KREMEN1 encodes Kremen-1, a single-pass transmembrane receptor best known as a high-affinity binding partner for Dickkopf (DKK) proteins that modulates canonical Wnt/β-catenin signaling. By forming complexes with LRP5/6 and DKK1, Kremen-1 promotes receptor internalization and attenuates Wnt-driven transcriptional programs that control cell fate decisions, proliferation, and tissue homeostasis. Through this pathway linkage, KREMEN1 has been studied in contexts where Wnt pathway imbalance contributes to developmental phenotypes and disease-associated signaling rewiring, including cancer-related and bone-related research settings. Its membrane localization and receptor–ligand interactions also make it useful for dissecting pathway cross-talk at the cell surface and downstream β-catenin–dependent gene regulation.
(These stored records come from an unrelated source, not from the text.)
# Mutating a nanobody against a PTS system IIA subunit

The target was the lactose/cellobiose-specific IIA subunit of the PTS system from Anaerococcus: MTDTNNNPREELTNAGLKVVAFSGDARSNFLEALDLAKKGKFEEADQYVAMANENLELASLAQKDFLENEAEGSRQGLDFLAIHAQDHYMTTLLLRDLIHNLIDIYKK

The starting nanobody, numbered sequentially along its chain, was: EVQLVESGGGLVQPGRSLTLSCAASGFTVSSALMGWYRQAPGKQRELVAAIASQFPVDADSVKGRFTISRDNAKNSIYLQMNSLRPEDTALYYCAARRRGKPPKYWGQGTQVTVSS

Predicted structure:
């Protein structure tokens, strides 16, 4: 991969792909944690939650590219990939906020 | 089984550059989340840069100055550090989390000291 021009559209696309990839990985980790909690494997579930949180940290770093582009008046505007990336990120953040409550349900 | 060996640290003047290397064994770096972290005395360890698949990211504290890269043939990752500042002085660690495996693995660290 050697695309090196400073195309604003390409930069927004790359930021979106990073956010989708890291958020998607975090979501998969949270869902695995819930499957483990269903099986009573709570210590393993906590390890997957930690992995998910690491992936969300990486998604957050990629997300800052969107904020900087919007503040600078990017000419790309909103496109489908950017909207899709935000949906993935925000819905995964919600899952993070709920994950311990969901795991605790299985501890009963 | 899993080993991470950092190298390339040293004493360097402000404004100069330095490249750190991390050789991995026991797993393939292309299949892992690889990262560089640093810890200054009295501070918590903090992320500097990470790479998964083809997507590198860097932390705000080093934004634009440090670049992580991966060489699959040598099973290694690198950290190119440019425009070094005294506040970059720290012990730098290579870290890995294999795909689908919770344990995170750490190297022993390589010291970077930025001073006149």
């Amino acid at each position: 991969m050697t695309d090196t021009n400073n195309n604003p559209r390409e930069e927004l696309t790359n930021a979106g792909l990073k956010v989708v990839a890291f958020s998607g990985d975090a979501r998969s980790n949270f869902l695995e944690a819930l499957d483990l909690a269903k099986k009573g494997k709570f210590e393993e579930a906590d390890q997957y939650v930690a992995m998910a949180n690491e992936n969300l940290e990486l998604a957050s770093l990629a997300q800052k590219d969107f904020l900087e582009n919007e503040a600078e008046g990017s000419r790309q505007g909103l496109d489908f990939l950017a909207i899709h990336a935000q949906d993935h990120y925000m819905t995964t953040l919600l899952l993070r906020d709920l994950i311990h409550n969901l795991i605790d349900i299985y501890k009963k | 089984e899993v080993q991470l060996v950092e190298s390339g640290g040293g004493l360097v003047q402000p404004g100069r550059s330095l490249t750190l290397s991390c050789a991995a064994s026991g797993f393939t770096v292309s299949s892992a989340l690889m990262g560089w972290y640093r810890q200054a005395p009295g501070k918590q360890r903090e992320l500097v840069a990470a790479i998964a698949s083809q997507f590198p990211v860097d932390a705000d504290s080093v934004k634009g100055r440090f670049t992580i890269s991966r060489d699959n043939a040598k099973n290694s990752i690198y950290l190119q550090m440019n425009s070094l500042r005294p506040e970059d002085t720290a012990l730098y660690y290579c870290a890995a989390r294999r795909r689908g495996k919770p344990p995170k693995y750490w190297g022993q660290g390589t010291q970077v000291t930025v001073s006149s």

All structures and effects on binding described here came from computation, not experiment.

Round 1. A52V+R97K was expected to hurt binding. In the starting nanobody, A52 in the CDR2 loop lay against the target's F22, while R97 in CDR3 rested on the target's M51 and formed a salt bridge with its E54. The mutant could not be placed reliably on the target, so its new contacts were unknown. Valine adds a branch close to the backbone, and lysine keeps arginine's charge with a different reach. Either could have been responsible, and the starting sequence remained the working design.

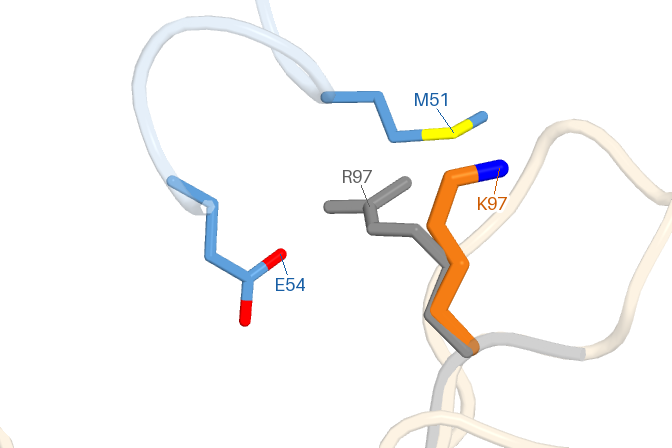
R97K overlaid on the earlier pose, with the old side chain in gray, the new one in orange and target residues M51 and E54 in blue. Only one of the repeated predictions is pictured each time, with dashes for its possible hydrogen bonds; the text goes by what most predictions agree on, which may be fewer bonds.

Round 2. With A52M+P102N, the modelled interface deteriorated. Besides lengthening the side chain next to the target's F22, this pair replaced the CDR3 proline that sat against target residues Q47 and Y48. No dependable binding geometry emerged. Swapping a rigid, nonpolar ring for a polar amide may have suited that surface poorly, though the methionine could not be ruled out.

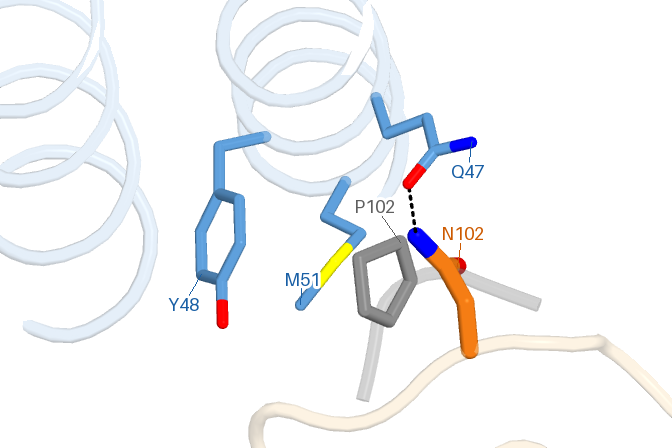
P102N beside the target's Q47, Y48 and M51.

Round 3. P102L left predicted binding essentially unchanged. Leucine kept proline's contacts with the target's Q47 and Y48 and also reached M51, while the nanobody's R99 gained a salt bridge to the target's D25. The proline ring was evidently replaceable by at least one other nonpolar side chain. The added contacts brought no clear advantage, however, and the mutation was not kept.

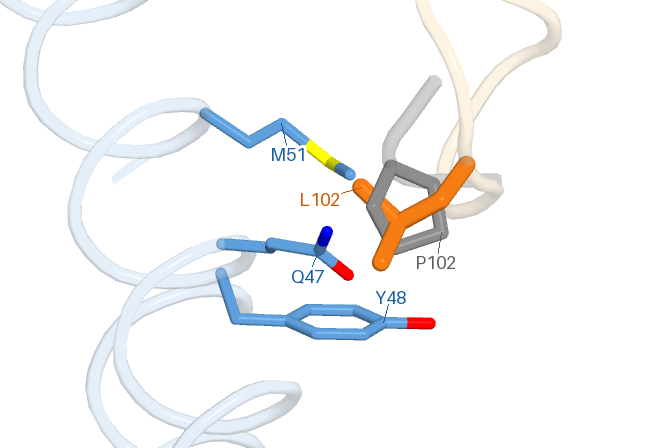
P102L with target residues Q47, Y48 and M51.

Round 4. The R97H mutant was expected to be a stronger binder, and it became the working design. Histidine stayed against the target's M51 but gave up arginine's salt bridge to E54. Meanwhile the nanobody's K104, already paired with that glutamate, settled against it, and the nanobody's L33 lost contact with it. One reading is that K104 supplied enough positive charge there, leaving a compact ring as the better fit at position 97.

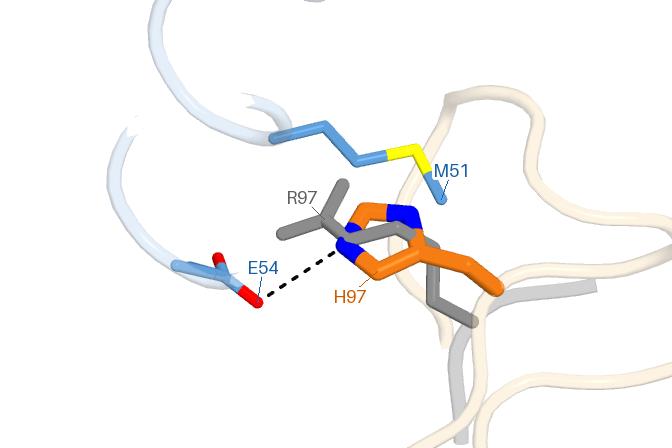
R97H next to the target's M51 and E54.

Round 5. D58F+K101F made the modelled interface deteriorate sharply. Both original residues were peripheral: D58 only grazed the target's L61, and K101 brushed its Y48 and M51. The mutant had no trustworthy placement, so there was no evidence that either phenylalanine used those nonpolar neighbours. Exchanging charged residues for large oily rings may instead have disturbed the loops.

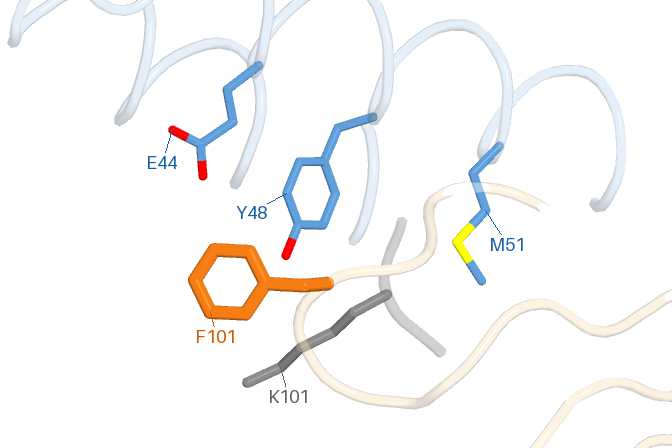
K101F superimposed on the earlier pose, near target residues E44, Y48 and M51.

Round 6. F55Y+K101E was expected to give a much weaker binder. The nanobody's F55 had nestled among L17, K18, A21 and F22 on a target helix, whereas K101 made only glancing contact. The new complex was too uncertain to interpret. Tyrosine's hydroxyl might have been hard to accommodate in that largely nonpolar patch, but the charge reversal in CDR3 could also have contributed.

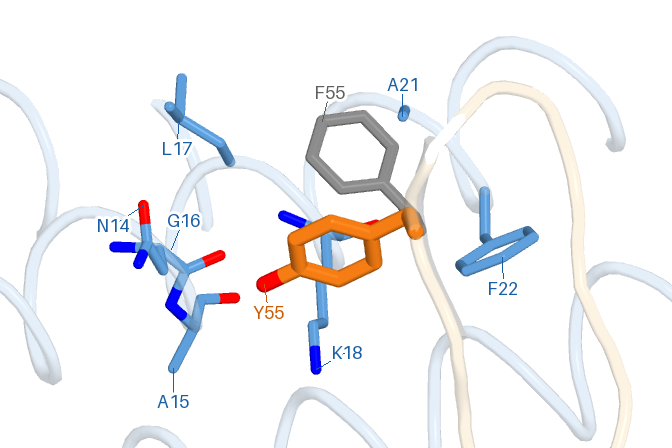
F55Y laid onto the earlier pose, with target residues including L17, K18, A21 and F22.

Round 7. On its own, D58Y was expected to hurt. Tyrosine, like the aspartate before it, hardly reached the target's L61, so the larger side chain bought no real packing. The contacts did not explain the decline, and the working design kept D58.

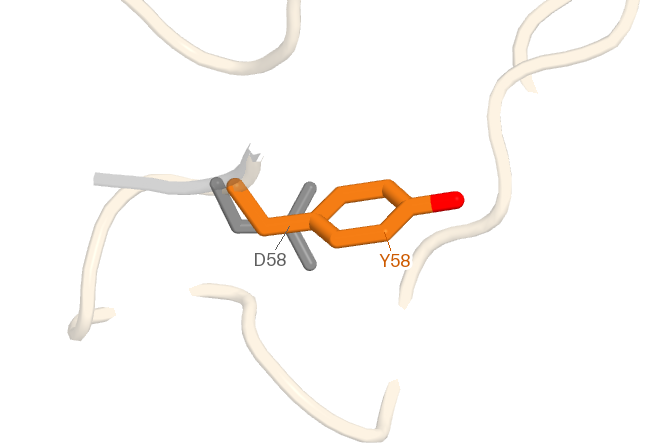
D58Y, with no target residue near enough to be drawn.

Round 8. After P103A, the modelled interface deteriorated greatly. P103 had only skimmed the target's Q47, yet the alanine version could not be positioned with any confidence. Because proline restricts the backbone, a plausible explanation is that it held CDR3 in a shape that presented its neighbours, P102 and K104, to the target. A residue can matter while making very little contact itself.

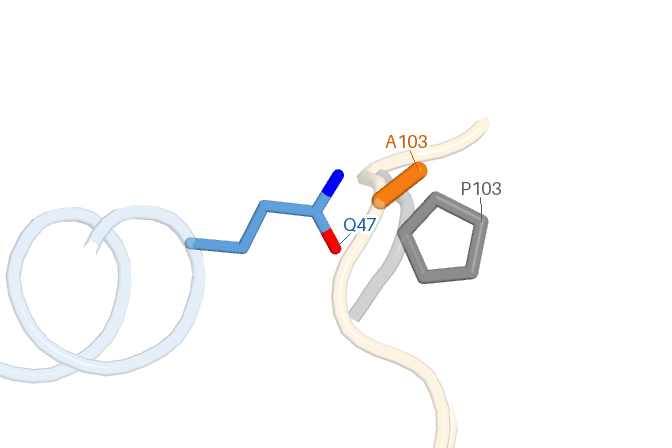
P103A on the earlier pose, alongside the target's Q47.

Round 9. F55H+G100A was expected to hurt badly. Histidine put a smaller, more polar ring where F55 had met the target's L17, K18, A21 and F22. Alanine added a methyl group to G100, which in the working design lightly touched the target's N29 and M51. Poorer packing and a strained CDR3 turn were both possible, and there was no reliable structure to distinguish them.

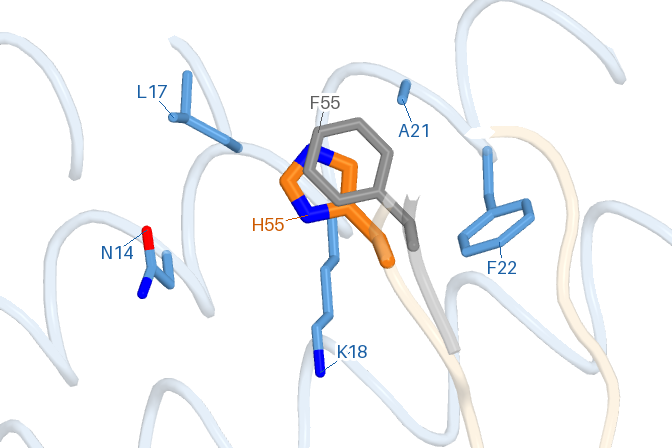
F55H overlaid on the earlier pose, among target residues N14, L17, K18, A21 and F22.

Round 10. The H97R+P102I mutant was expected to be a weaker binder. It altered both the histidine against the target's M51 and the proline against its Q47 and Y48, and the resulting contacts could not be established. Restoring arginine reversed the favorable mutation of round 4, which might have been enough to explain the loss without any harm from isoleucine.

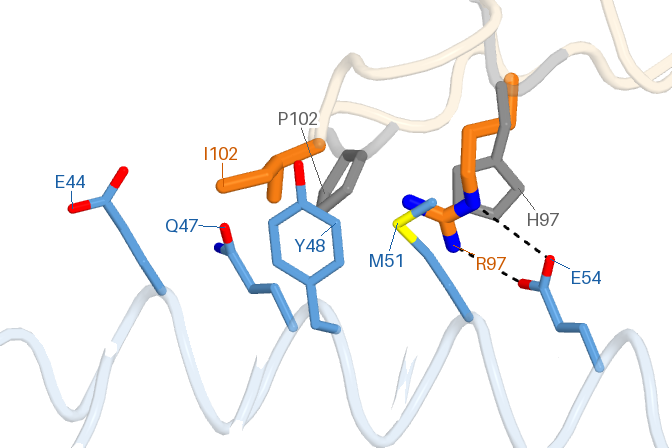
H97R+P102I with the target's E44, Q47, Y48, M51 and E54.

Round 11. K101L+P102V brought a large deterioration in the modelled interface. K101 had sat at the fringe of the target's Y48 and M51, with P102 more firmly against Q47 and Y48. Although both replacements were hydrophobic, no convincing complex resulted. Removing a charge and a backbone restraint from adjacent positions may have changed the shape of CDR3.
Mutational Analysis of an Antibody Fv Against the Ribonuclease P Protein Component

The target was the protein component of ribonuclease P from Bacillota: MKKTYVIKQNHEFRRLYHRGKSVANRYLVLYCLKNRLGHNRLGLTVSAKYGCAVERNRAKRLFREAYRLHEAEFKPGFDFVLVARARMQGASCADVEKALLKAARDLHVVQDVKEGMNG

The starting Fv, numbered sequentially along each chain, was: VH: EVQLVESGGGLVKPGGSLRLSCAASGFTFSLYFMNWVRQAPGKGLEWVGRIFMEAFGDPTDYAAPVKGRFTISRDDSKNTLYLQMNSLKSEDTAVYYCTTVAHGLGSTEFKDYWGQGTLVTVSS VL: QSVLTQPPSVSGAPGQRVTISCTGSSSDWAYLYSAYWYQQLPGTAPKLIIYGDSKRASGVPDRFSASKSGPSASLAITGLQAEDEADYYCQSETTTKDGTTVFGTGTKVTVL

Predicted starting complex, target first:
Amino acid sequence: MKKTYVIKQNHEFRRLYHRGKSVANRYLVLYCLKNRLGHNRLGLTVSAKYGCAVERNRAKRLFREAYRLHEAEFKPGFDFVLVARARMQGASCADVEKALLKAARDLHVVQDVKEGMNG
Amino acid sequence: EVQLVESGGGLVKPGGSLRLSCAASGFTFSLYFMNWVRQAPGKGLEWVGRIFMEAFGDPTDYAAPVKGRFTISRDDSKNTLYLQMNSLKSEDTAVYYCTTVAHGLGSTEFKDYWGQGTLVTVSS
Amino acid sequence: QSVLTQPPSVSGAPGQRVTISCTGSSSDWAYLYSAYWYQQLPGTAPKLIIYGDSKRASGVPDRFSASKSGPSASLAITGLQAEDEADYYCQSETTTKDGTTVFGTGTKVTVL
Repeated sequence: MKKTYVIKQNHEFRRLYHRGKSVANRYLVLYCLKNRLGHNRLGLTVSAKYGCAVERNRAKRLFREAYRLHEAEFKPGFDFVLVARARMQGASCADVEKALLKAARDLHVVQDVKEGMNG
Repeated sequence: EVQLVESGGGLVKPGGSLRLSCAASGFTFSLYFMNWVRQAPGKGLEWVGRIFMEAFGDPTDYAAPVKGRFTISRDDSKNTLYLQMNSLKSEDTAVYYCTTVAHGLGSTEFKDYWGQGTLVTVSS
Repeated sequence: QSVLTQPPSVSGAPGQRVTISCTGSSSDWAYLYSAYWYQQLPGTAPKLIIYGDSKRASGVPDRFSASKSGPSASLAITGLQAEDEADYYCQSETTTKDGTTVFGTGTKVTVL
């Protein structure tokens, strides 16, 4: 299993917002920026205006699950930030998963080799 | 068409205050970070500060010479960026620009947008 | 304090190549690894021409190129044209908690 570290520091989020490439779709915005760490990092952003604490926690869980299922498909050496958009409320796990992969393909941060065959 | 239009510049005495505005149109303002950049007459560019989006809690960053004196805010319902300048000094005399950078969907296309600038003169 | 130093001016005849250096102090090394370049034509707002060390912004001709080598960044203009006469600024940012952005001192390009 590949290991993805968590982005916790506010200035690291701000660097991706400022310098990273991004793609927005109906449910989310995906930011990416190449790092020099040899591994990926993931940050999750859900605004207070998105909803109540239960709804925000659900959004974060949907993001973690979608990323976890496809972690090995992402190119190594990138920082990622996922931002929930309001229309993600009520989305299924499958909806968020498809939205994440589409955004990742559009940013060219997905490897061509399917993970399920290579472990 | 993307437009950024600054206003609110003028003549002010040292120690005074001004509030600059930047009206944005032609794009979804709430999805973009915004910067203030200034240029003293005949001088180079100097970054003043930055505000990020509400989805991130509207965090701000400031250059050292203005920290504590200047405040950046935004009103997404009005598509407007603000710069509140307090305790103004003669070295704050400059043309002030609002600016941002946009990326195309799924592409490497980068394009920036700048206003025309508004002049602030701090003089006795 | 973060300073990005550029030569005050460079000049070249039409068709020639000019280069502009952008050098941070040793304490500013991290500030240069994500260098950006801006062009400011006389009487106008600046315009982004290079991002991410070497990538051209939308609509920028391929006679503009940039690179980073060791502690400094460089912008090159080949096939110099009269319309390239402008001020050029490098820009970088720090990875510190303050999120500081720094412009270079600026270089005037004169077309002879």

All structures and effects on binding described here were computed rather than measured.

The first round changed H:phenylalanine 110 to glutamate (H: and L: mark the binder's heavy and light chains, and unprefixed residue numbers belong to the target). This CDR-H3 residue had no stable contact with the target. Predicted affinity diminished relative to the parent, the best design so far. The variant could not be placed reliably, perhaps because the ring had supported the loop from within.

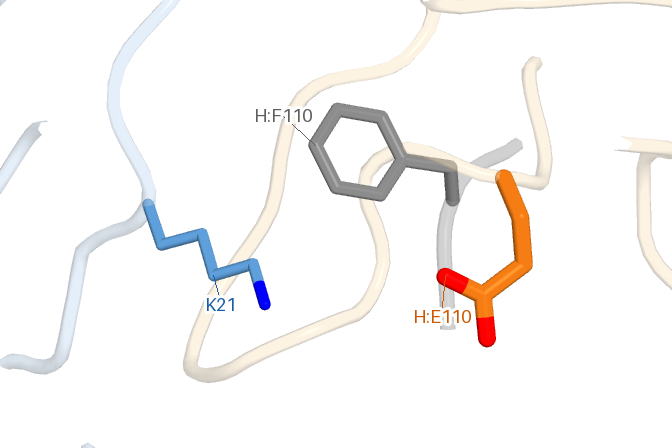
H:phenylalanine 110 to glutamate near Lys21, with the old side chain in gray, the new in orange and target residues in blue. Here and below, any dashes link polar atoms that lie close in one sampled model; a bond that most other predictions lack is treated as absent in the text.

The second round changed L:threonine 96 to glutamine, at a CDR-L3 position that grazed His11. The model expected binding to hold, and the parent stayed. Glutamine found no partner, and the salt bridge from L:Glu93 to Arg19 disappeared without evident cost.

Kremen-1 CRISPR/Cas9 KO Plasmid (h) is a pool of plasmids designed for targeted disruption of the KREMEN1 gene in human cell lines. Each plasmid co-expresses a unique single guide RNA (sgRNA) targeting a distinct site within the KREMEN1 together with the Streptococcus pyogenes Cas9 nuclease. The plasmids also encode GFP, allowing fluorescent identification and enrichment of successfully transfected cells by fluorescence microscopy or flow cytometry.

The multi-guide design increases the likelihood of generating insertions or deletions (indels) that disrupt the KREMEN1 open reading frame following Cas9-mediated double-strand break formation. DNA breaks introduced by the CRISPR/Cas9 system are repaired through endogenous non-homologous end joining (NHEJ) pathways, frequently resulting in frameshift mutations that abolish Kremen-1 protein expression.

This CRISPR knockout system enables efficient generation of KREMEN1-deficient cell models for investigation of Kremen-1 signaling, functional genomics studies, cancer biology research, and evaluation of therapeutic responses in human cell lines.

Key Features

• sgRNAs targeting KREMEN1 exon(s) critical for Kremen-1 function
• Co-expression of SpCas9 and sgRNA from a single plasmid for simplified delivery
• GFP reporter for identification of transfected cells
• Pool of plasmids targeting multiple KREMEN1 genomic sites to improve knockout efficiency
• Compatible with delivery by transfection

Design Variants

CRISPRs +/- HDRs

• gRNAs encoded by Kremen-1 CRISPR/Cas9 KO Plasmid (h) and Kremen-1 CRISPR/Cas9 KO Plasmid (h2) target distinct sites within the KREMEN1 locus. One or both targeting designs may be available. See Related Products for availability.
• HDR donor constructs encoded by Kremen-1 HDR Plasmid (h) and Kremen-1 HDR Plasmid (h2) contain a puromycin resistance cassette and an RFP reporter flanked by KREMEN1 homology arms to support homology-directed repair at defined KREMEN1 target sites corresponding to the CRISPR/Cas9 KO designs. HDR donor availability may vary. See Related Products for availability.

For Research Use Only. Not Intended for Diagnostic or Therapeutic Use.